### Task prompt
What lines in the listing below hold the string "rests"? Please copy them out.

### Material shown
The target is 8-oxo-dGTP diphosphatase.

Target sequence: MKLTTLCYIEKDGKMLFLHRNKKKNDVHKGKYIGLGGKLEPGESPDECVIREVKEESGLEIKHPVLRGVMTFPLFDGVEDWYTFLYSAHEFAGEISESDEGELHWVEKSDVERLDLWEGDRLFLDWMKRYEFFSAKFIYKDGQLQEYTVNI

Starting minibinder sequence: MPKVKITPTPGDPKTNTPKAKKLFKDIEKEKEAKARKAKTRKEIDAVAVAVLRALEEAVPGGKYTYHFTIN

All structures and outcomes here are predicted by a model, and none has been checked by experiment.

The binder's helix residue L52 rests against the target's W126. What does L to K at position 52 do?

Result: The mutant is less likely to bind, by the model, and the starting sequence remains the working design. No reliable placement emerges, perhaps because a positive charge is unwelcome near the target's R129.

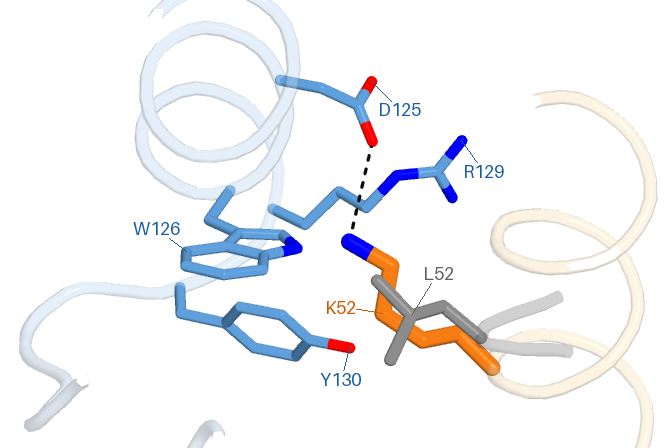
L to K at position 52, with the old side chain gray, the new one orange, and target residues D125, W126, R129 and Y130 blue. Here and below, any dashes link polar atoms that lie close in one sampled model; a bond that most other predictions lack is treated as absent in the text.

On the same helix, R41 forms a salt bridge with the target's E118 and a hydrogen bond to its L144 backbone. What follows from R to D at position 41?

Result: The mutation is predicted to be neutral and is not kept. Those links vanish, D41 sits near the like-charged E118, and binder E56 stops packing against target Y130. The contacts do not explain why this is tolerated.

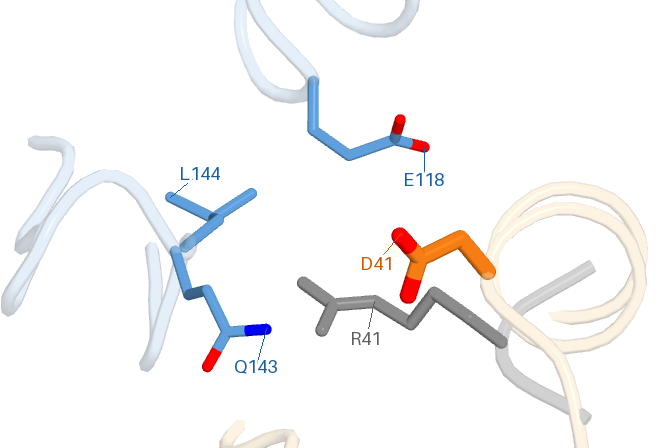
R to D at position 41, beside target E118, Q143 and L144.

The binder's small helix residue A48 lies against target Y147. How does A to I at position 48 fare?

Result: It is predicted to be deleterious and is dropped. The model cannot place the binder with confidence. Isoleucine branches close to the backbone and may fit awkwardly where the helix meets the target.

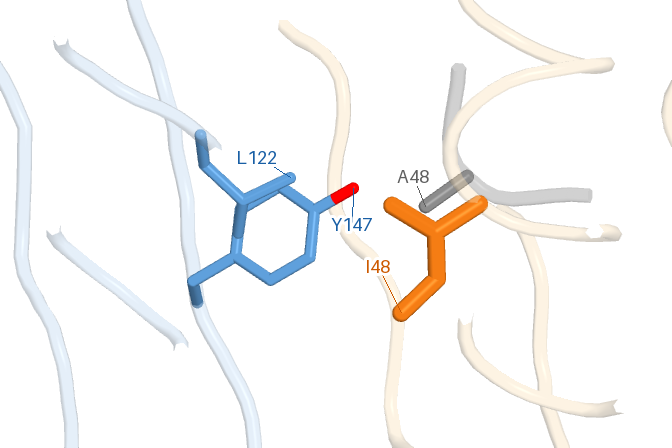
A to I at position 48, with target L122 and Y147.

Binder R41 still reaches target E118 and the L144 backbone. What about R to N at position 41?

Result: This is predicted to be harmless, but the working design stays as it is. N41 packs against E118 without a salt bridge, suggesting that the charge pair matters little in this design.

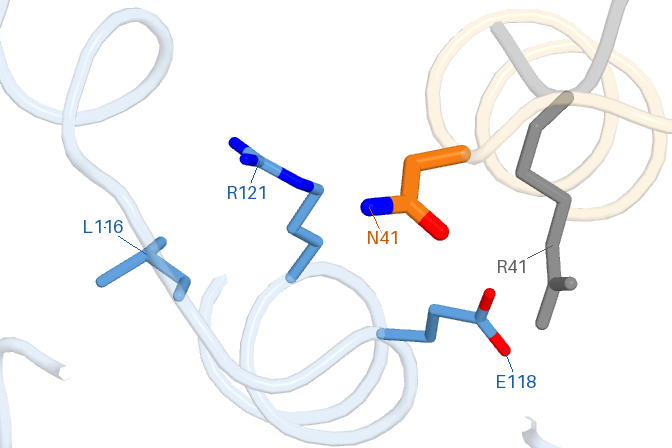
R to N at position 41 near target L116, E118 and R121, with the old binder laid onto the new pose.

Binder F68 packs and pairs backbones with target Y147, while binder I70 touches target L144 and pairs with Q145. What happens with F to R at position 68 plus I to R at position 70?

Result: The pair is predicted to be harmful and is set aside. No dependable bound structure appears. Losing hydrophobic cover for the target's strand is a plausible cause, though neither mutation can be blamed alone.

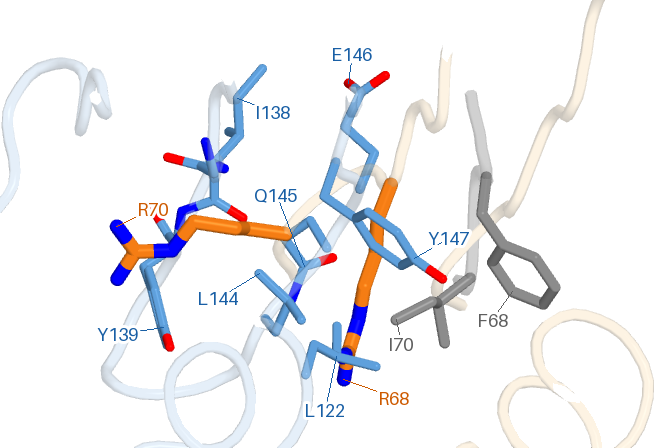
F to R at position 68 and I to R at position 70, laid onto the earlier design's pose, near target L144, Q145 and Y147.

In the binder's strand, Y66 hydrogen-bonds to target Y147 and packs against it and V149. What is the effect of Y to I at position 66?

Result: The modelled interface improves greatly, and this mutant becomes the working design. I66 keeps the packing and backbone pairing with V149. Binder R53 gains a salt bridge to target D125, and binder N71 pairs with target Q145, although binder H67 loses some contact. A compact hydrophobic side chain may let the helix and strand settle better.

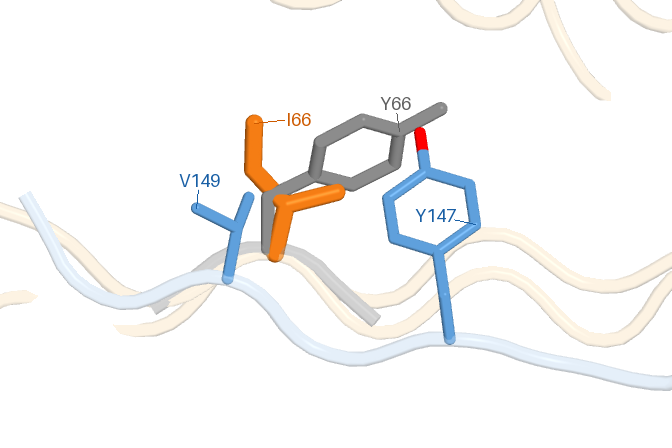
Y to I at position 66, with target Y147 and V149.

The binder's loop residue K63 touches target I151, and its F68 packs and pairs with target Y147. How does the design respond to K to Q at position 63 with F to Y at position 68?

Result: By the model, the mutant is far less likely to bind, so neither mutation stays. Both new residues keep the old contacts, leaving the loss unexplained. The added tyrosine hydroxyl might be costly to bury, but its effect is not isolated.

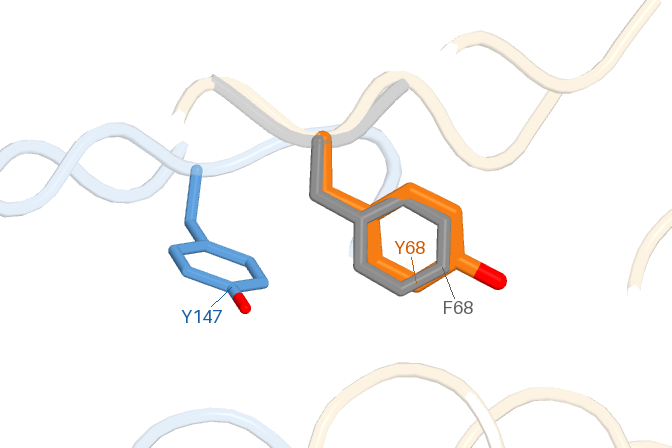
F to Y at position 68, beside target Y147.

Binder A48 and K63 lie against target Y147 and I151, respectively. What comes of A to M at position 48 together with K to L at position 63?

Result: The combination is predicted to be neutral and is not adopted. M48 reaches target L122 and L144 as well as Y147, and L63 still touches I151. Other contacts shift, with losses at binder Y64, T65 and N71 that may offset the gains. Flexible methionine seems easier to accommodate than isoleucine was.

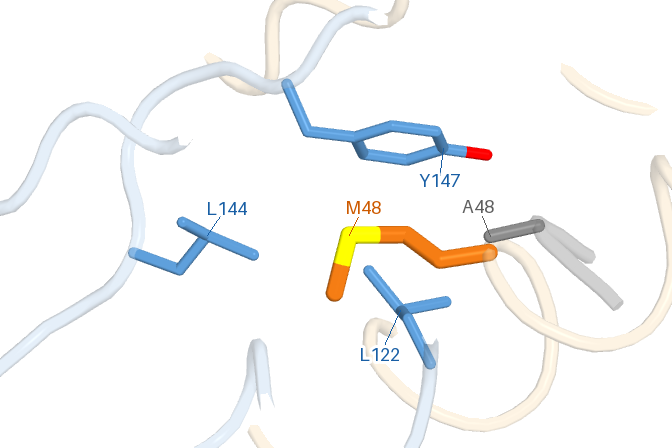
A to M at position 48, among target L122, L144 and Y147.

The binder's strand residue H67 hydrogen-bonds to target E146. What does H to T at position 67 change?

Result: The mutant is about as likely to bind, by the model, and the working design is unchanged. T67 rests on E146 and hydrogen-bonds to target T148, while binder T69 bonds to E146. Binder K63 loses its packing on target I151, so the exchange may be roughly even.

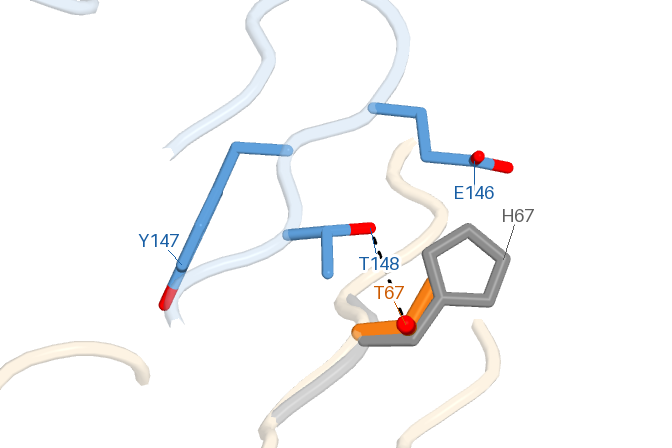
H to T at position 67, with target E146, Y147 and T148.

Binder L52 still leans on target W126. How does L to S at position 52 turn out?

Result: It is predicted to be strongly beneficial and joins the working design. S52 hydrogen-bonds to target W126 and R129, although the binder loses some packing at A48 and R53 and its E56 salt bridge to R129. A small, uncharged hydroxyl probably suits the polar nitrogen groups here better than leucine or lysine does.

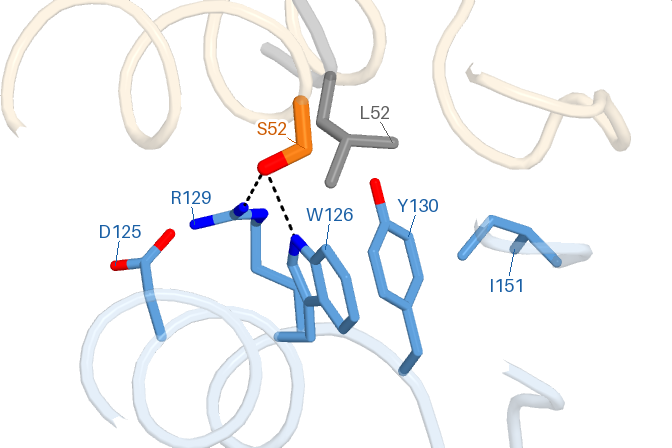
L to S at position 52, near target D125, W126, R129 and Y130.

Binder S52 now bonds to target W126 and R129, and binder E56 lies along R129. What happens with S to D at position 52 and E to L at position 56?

### Task output
The binder's helix residue L52 rests against the target's W126. What does L to K at position 52 do?
Result: The mutant is about as likely to bind, by the model, and the working design is unchanged. T67 rests on E146 and hydrogen-bonds to target T148, while binder T69 bonds to E146. Binder K63 loses its packing on target I151, so the exchange may be roughly even.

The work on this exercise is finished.